Today marks the 45th anniversary of the Apollo Moon landing, which seems like a good time to take the next step on our space adventure. You choose the topic of bees in space, so here we go!
In 1984, 3400 honey bees (Apis mellifera) joined the crew of the Challenger space shuttle for a mission in space, housed in an aluminium “bee enclosure module” (BEM) as part of a student experiment to so see whether they could build honeycombs in microgravity. Weightlessness didn’t seem to bother the worker bees too much, and they produced a perfect 30 sq. in. comb. The queen laid 35 eggs, but they didn’t hatch. As honeybees won’t foul their nests, and the enclosure was sealed, the bees had to ‘hold it in’ for the duration of the 6-day mission, and were probably glad to return to Earth!

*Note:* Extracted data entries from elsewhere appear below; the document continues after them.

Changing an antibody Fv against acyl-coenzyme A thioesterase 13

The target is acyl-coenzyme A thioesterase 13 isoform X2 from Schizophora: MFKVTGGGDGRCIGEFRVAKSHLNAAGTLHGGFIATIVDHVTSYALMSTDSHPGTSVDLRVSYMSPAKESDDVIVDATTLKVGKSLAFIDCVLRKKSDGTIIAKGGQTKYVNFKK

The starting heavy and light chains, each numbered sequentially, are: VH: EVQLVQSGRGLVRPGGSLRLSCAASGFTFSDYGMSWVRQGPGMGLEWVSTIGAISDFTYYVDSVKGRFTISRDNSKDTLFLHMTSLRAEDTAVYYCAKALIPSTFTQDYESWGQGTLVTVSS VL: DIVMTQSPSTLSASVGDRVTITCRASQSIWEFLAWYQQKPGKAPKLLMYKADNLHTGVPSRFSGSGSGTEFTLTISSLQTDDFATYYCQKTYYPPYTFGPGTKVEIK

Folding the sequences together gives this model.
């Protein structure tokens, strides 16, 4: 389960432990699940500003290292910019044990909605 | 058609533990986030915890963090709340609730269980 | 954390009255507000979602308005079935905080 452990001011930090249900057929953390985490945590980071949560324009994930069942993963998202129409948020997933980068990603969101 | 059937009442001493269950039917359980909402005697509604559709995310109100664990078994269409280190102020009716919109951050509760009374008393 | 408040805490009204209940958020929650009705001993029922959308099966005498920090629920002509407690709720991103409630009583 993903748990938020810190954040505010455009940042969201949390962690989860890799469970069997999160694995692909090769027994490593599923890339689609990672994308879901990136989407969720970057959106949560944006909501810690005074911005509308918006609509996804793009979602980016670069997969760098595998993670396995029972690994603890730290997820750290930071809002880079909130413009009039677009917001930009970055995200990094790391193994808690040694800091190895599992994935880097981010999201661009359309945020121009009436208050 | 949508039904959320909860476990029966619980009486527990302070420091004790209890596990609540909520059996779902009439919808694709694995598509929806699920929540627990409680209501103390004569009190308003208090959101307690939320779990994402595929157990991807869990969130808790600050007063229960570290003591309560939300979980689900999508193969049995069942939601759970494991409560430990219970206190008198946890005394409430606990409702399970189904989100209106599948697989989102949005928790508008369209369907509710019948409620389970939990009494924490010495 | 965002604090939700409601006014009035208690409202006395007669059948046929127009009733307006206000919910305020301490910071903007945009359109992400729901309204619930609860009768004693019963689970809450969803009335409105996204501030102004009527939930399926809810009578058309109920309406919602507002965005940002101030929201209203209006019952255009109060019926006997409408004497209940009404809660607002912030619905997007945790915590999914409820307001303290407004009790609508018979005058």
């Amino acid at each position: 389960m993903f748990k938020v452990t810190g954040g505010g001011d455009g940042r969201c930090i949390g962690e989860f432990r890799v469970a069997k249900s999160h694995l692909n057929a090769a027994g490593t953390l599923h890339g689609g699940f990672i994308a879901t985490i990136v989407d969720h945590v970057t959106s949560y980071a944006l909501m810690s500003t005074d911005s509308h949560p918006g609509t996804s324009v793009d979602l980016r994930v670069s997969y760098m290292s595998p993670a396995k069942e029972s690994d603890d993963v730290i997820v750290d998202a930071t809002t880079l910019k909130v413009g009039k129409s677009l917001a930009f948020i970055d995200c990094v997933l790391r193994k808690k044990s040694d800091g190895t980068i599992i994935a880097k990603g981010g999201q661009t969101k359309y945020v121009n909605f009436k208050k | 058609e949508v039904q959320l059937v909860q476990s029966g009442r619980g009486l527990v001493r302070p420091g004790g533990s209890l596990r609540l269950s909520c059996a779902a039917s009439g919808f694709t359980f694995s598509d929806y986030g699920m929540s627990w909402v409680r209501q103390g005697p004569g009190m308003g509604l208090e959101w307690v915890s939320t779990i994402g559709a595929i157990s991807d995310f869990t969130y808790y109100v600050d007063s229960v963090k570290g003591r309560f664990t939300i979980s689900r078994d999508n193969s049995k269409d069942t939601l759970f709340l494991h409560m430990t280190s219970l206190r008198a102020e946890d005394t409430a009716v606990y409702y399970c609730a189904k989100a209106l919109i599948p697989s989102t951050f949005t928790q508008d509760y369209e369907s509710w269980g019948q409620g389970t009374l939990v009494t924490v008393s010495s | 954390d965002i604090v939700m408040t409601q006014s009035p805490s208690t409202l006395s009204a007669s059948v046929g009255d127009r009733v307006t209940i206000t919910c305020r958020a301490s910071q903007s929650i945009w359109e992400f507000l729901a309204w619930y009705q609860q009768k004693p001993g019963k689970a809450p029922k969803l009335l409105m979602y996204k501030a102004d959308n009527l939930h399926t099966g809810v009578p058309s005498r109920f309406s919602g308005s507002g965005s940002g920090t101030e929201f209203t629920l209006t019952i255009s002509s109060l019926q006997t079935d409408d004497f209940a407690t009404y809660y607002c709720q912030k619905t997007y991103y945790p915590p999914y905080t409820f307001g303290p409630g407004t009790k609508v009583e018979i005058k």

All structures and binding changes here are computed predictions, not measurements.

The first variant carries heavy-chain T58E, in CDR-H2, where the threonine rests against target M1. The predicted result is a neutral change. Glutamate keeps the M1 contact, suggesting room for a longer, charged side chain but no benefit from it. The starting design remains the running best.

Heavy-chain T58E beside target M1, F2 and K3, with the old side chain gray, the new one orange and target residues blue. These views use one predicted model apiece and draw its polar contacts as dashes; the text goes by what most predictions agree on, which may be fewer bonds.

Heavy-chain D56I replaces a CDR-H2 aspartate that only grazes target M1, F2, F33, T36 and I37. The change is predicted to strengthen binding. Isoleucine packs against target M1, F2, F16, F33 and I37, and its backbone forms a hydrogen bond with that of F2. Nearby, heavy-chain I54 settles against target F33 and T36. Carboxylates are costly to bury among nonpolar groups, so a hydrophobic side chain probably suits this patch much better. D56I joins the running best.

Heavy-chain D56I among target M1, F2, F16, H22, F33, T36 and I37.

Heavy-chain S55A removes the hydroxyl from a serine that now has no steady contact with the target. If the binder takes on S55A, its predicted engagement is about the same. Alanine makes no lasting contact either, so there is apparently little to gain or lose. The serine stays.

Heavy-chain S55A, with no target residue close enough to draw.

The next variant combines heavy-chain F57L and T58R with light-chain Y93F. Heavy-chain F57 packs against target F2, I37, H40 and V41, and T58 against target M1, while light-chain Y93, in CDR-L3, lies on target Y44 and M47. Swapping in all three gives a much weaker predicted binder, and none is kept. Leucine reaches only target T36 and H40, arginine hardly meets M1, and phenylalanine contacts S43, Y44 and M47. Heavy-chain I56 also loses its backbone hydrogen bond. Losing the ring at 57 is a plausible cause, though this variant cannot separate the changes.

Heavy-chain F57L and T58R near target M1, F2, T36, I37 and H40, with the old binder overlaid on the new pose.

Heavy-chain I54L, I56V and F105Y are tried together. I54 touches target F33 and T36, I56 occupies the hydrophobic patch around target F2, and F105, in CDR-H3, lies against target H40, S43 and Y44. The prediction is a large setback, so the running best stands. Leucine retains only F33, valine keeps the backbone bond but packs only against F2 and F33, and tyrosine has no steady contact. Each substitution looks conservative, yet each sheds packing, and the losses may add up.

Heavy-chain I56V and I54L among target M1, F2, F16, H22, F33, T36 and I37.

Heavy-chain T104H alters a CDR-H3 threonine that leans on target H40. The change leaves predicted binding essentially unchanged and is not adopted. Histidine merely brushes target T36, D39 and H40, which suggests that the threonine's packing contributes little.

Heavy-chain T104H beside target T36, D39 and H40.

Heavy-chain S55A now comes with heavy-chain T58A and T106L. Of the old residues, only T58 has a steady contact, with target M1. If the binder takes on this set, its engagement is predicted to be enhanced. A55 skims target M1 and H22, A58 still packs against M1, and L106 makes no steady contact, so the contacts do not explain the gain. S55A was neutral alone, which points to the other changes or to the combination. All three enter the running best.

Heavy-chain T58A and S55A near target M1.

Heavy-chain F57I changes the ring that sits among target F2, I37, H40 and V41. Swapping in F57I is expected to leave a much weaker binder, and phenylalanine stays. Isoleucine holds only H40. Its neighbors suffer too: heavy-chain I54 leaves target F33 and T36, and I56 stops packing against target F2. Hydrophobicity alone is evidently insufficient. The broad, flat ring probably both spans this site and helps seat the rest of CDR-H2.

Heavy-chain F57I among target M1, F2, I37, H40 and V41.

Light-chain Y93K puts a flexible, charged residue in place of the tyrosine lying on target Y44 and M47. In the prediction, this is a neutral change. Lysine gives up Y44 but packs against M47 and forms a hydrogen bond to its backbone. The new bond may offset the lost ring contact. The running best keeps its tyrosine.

In 2003, the first ever space experiment from Lichtenstein, dubbed “Spice Bees” by its student designers, launched 3 Carpenter bees (probably Xylocopa c. arizonensis) into orbit on space shuttle Columbia. They were housed in a special balsa wood habitat, and deemed to be more active in microgravity than earth. The students were waiting to weigh the balsa block when it returned to Earth, to see how much wood the bees had eaten during 15 days in space. Sadly the bees perished, along with their fellow astronauts, as Columbia burned up on reentry.
In 2012, scientists at the University of Guelph in Ontario performed a series of experiments on Earth to test whether bumblebees (Bombus impatiens) remain effective pollinators at low atmospheric pressures. NASA and other space agencies currently recommend a pressure of 52 kPa for sealed greenhouse environments (for Mars or the Moon), which is cheaper to maintain than the 101 kPa found at sea level on Earth.